Para siswa yang tergabung dalam kepengurusan OSIS mendesak saya untuk menemani mereka ke kota untuk menonton Bioskop. saya menyanggupi dengan catatan film yang akan ditonton harus saya yang menentukan. mereka setuju saja. Yang penting nonton bioskop ujar mereka.

Dari semua pilihan yang memungkinkan dan sesuai dengan keadaan, saya akhirnya memilihkan mereka satu judul film : Siksa Neraka.

"Biar Kalian tobat dan jera berbuat dosa" ujar saya sesaat setelah membayar semua tiket masuk. Murid-murid saya hanya tertawa.

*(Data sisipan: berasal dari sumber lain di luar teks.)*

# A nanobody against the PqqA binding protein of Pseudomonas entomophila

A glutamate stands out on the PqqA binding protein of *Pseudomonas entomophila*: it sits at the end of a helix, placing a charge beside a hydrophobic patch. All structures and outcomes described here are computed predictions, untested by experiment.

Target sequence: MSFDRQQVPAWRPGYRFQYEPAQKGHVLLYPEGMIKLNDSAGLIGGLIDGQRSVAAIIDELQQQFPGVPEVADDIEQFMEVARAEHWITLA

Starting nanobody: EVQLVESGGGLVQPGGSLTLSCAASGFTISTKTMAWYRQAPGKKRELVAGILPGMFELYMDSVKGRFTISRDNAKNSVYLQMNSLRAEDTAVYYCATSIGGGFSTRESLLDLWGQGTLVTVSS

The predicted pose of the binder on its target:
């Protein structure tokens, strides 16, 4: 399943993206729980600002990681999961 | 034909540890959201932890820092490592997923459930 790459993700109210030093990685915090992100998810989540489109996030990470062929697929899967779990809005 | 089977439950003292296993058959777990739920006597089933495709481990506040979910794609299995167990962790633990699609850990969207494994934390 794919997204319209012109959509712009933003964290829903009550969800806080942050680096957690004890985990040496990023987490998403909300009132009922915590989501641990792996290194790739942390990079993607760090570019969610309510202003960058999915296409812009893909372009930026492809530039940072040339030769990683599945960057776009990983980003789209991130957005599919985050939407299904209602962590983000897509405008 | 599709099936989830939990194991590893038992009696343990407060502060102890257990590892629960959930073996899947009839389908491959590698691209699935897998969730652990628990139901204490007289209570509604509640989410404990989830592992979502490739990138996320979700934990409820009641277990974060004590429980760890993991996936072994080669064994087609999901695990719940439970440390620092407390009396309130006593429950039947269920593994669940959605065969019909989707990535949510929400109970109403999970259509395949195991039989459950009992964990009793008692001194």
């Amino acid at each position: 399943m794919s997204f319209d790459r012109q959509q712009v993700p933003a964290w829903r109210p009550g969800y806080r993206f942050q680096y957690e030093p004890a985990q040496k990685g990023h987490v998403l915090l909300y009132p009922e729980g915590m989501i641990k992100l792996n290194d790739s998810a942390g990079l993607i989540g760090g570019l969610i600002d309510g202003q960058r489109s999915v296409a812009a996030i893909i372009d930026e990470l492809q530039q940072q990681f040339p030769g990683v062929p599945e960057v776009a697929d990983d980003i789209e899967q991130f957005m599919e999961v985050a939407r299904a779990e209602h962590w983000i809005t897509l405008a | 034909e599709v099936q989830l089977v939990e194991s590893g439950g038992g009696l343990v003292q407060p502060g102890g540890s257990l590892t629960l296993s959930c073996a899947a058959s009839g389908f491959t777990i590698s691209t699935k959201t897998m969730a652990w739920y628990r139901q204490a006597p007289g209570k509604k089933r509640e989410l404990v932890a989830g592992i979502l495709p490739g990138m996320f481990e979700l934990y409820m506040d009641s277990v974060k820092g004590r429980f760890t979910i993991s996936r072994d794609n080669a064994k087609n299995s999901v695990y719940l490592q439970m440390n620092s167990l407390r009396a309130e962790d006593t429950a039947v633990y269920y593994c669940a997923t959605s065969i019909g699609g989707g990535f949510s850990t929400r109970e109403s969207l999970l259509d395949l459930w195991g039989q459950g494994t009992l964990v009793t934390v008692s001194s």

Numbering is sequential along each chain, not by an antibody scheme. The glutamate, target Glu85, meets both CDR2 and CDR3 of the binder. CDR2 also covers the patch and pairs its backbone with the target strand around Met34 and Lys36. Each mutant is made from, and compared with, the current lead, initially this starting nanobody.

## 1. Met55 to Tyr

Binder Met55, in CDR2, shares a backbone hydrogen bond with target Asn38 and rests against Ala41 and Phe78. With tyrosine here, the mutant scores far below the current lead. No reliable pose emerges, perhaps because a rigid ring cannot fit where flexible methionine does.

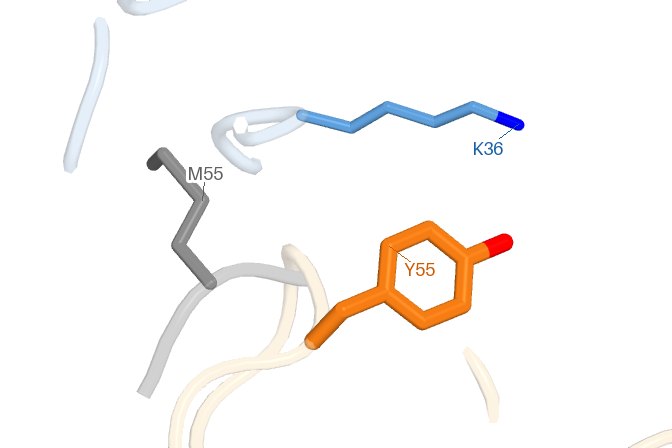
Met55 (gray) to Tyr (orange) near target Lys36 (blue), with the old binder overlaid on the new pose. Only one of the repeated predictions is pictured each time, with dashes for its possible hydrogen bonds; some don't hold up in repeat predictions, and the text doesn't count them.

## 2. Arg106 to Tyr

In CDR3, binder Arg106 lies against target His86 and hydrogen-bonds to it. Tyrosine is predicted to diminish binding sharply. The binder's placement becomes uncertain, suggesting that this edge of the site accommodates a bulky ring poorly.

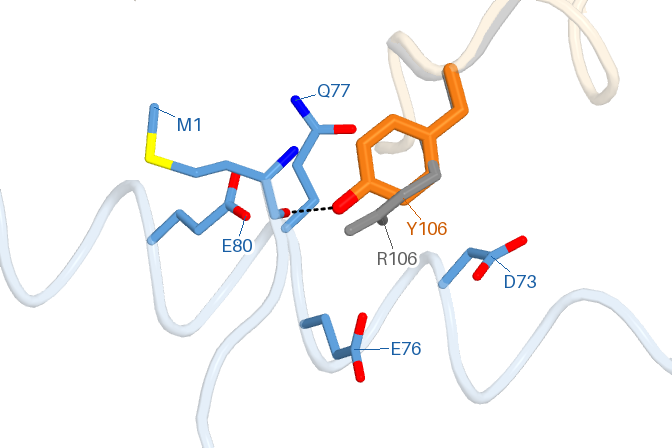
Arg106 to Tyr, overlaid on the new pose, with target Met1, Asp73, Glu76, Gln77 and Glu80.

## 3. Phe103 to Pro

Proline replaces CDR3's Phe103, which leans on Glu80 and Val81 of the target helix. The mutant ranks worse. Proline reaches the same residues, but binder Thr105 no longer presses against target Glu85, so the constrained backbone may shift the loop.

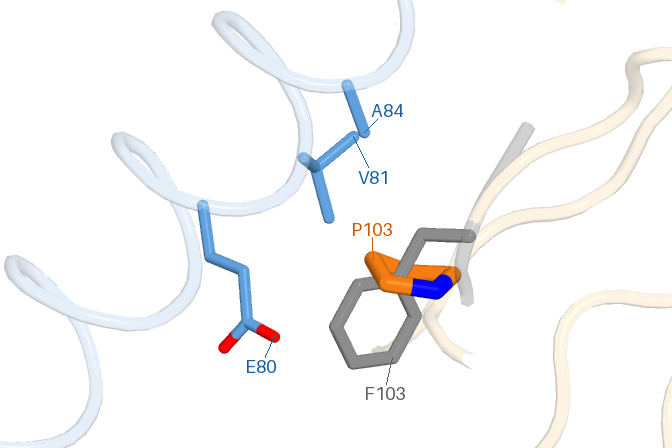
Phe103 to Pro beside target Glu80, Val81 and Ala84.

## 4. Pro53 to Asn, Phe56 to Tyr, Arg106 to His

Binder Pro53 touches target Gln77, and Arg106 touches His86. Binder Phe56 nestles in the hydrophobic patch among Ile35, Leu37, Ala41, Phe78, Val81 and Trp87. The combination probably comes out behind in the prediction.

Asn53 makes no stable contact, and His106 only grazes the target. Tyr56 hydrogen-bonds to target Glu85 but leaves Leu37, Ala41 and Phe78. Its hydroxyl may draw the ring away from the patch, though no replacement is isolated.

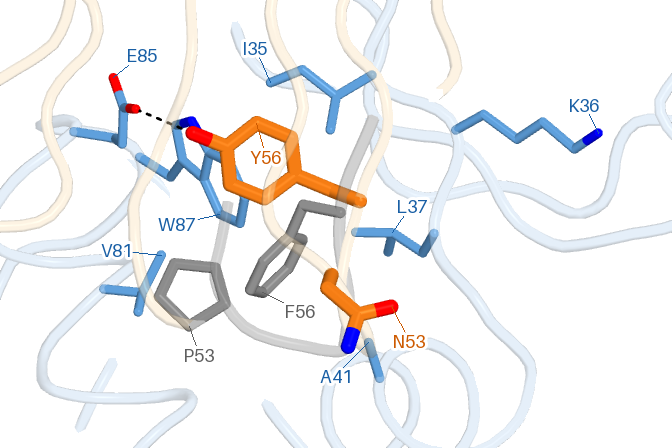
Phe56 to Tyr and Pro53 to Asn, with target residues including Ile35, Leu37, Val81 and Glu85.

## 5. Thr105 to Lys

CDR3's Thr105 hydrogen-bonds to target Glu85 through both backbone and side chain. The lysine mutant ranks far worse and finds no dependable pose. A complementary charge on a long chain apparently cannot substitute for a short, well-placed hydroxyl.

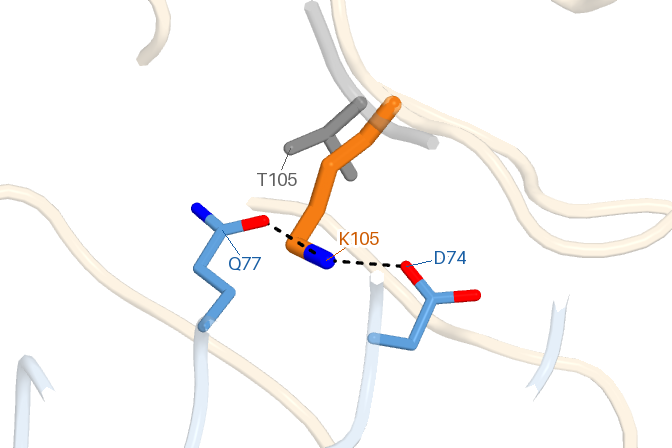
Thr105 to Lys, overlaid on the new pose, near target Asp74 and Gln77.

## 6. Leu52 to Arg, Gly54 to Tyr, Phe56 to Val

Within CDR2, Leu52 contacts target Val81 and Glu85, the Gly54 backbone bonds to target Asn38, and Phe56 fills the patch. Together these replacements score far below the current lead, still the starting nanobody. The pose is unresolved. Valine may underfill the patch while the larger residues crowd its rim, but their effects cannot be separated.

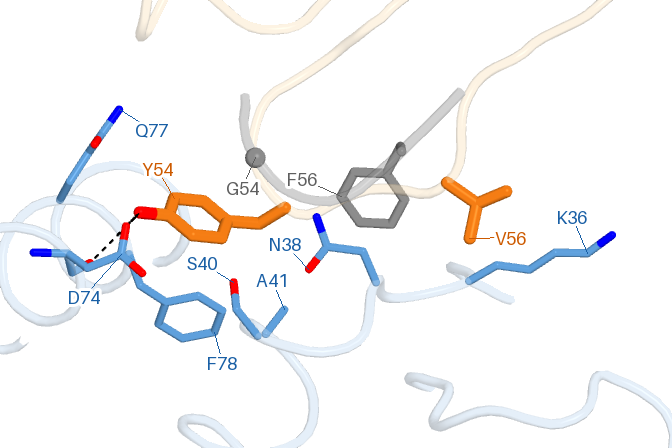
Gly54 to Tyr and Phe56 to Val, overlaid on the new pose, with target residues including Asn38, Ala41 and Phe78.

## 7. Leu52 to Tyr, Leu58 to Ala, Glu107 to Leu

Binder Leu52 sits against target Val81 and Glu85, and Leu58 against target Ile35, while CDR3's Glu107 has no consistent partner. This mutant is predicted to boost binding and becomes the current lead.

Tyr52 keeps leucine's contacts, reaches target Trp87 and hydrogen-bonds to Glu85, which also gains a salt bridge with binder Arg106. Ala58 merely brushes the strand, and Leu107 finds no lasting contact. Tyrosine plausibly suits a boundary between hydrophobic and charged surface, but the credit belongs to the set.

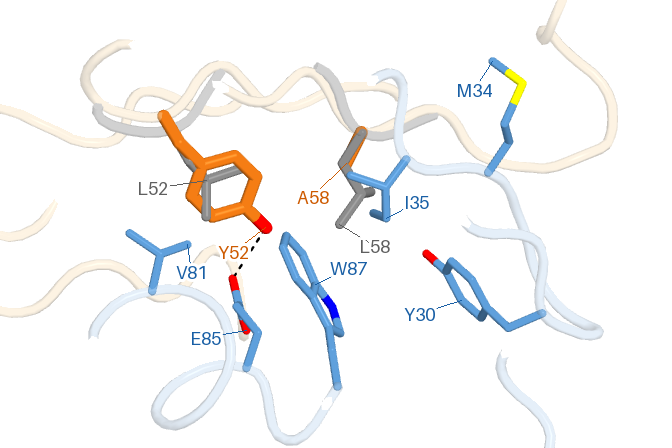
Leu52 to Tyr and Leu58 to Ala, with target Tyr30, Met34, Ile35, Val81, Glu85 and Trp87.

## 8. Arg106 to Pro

Siksa Neraka adalah film yang kurang lebih sama dengan film azab Indosiar. Namun dengan tingkat kualitas efek dan cinematografi yang tentu saja jauh lebih bagus. Secara ide sebenarnya sama saja. Ada orang yang berperilaku jahat/buruk, lalu ada konsekuensi instant yang menyertainya. 

Bedanya, film azab biasanya memunculkan dampak langsung yang terjadi di dunia, sedangkan Siksa Neraka memberikan alternatif konsekuensi atas keburukan yang kita lakukan akan kita bayar di alam setelah kematian.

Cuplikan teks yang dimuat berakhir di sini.